Рассвет ещё только наметился, высветлив восточный край неба, а Северга с вещевым мешком за плечом уже садилась в седло. Она не стала будить сладко спавших внучек, только тихонько поцеловала обеих и бесшумно выскользнула из комнаты: как известно, долгие проводы – лишние слёзы. Проводить её в этот ранний час вышли только Рамут с Бенедой. С костоправкой Северга обменялась крепким рукопожатием. Приобняв её и похлопав по лопатке, Бенеда ничего не сказала, лишь заглянула ей в глаза глубоким взором, стоившим тысячи слов. Это молчаливое, как величественный горный покой, прощание остро хлестнуло Рамут по сердцу, будто лопнувшая струна.
Жизнь продолжалась. Рамут закончила свои «Некоторые заблуждения», но чтобы защитить эту работу во врачебных кругах и добиться её выхода в печать, ей пришлось потратить немало времени и нервов. В столице работу отклонили, не помогли даже связи в Обществе врачей; тогда Рамут разослала краткие изложения во врачебные союзы других городов, ни на что особо не надеясь. Положительный ответ неожиданно пришёл из Берменавны: в тамошней школе Рамут ждали чуть ли не с распростёртыми объятиями. Когда она увидела подпись главы этой школы, сердце дрогнуло... Письмо-приглашение на защиту было выслано от имени Реттгирд.

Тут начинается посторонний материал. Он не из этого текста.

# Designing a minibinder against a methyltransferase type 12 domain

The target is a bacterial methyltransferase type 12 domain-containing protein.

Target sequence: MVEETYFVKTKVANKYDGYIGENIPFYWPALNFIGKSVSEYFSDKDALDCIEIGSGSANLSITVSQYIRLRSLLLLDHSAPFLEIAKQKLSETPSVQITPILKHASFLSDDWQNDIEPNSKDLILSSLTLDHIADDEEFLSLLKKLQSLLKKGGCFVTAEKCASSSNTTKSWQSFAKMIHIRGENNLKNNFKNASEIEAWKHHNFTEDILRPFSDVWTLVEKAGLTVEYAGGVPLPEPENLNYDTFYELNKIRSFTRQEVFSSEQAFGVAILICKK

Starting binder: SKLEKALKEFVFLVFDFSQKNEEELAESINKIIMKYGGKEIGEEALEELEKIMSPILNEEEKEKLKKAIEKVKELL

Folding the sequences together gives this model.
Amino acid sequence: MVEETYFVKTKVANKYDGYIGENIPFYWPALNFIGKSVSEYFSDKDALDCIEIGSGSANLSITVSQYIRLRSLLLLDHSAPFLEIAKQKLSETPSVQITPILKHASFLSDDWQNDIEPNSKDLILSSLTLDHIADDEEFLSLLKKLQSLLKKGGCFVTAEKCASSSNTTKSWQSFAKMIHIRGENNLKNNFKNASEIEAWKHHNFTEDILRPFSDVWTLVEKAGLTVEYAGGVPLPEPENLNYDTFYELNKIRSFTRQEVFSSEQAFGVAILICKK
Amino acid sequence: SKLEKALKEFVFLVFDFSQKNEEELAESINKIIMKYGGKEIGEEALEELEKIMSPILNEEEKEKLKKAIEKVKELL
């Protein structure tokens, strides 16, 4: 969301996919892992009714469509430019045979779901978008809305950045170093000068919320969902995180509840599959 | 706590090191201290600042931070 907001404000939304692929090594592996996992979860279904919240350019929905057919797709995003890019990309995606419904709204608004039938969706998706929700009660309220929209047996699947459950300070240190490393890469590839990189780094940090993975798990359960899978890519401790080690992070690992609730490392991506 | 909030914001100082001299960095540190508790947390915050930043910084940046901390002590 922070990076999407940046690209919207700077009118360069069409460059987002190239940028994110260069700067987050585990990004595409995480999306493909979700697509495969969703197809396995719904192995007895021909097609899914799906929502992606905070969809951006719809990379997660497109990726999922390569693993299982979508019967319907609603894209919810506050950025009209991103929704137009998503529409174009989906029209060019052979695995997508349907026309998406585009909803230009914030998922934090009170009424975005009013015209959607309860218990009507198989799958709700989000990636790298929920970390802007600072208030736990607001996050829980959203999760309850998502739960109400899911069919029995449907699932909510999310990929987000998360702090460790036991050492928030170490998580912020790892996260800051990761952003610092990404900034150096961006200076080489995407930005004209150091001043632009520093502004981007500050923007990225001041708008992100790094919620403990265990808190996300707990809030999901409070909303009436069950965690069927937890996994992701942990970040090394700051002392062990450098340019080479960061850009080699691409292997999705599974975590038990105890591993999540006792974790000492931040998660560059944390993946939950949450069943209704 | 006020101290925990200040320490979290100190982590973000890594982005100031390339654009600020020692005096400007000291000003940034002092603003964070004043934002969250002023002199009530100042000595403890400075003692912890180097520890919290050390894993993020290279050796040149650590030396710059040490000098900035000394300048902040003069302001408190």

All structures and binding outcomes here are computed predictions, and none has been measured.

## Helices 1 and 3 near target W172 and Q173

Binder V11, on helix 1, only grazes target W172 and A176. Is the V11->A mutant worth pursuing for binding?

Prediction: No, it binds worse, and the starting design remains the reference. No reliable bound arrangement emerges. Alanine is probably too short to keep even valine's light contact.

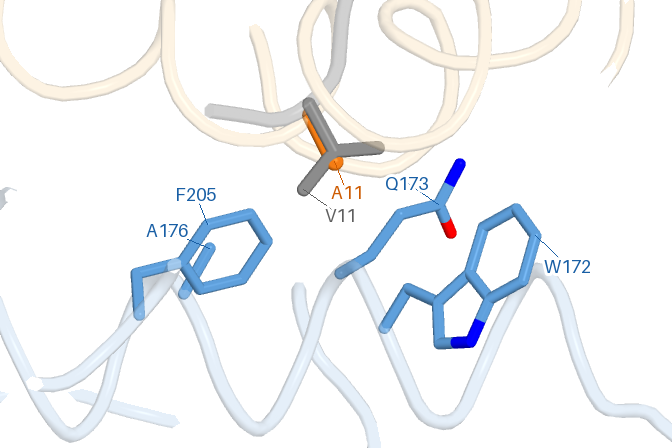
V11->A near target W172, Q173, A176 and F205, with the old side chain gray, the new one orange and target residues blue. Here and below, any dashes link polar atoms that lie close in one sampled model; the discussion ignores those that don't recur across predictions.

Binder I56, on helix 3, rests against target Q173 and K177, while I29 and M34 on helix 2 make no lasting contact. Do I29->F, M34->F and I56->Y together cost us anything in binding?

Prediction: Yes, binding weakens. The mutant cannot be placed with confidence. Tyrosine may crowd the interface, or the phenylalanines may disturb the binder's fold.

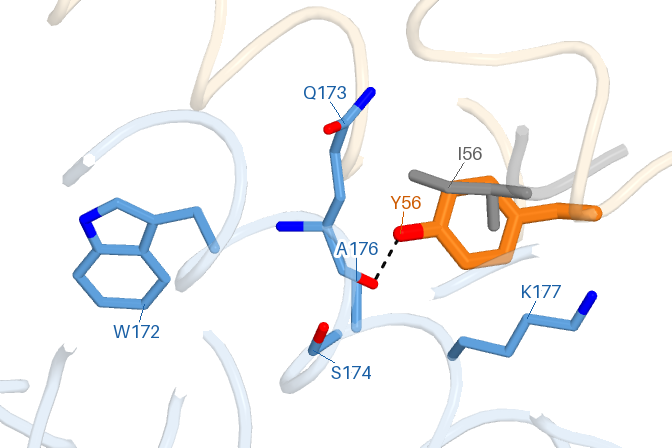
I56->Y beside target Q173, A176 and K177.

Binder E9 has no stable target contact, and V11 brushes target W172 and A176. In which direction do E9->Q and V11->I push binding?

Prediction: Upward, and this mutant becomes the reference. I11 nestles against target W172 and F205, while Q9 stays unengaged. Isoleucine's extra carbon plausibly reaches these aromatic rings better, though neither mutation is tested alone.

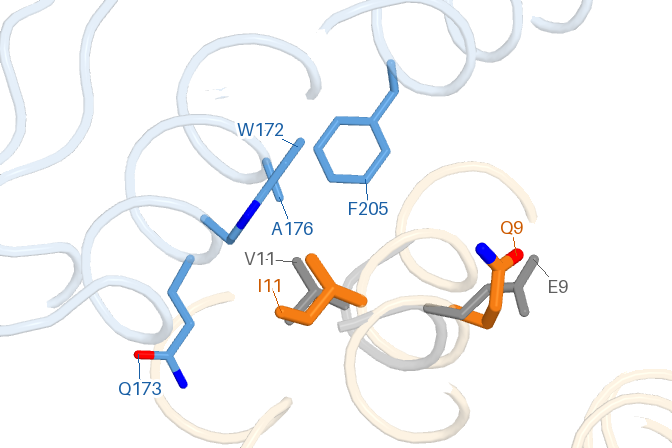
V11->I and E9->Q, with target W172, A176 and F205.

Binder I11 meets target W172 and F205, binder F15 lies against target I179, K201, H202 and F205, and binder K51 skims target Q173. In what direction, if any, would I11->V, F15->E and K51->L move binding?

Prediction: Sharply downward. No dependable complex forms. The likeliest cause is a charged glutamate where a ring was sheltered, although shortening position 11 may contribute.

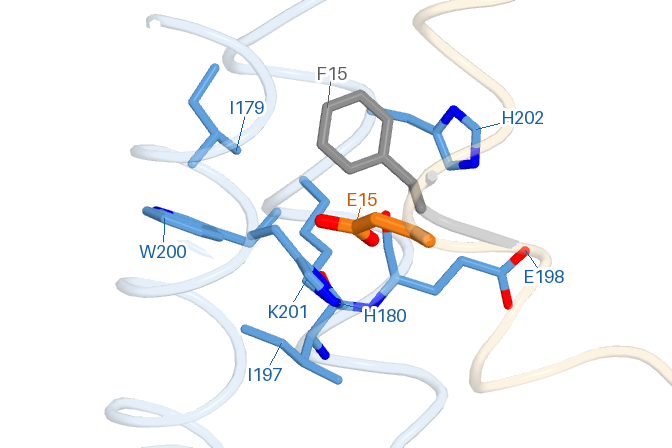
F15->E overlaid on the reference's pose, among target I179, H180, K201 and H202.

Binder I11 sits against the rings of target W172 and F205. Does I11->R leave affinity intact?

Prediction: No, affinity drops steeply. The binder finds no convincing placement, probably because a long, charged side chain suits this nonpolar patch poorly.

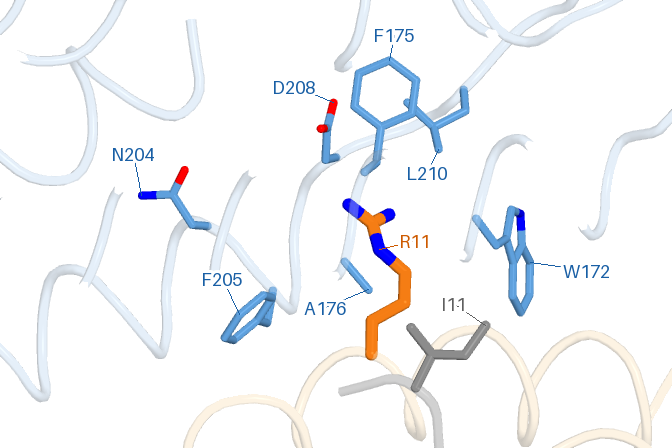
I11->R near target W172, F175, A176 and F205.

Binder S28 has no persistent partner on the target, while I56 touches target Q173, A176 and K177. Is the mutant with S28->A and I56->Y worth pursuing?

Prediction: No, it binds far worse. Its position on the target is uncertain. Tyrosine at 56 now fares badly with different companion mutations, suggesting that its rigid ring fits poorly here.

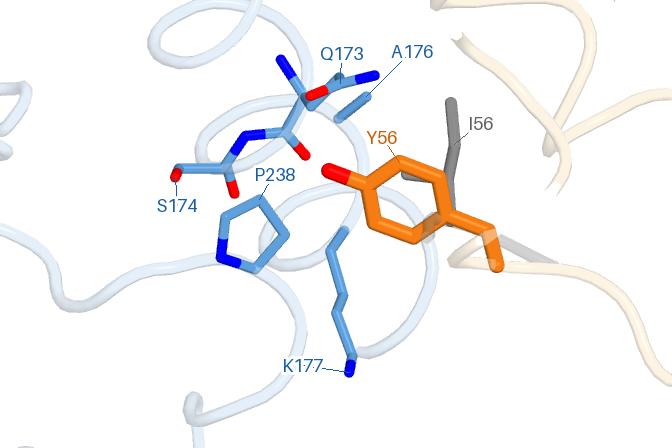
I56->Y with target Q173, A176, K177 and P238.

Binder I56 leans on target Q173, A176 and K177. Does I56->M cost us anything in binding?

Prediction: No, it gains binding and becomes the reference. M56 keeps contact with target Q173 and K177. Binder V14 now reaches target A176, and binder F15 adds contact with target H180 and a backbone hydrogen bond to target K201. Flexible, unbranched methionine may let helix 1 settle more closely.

Рамут прибыла в Берменавну поздним зимним вечером. Переночевав в гостинице, наутро она отправилась во врачебную школу. Реттгирд приняла её в роскошно обставленном кабинете; сверкнув ослепительной улыбкой, она встала ей навстречу из-за огромного и солидного, застеленного чёрным сукном письменного стола, крепко пожала руку и указала на кресло.
– Присаживайся, дорогая Рамут... Рада видеть тебя у нас несказанно! Вот уж не думала, не гадала, что мы с тобой снова свидимся!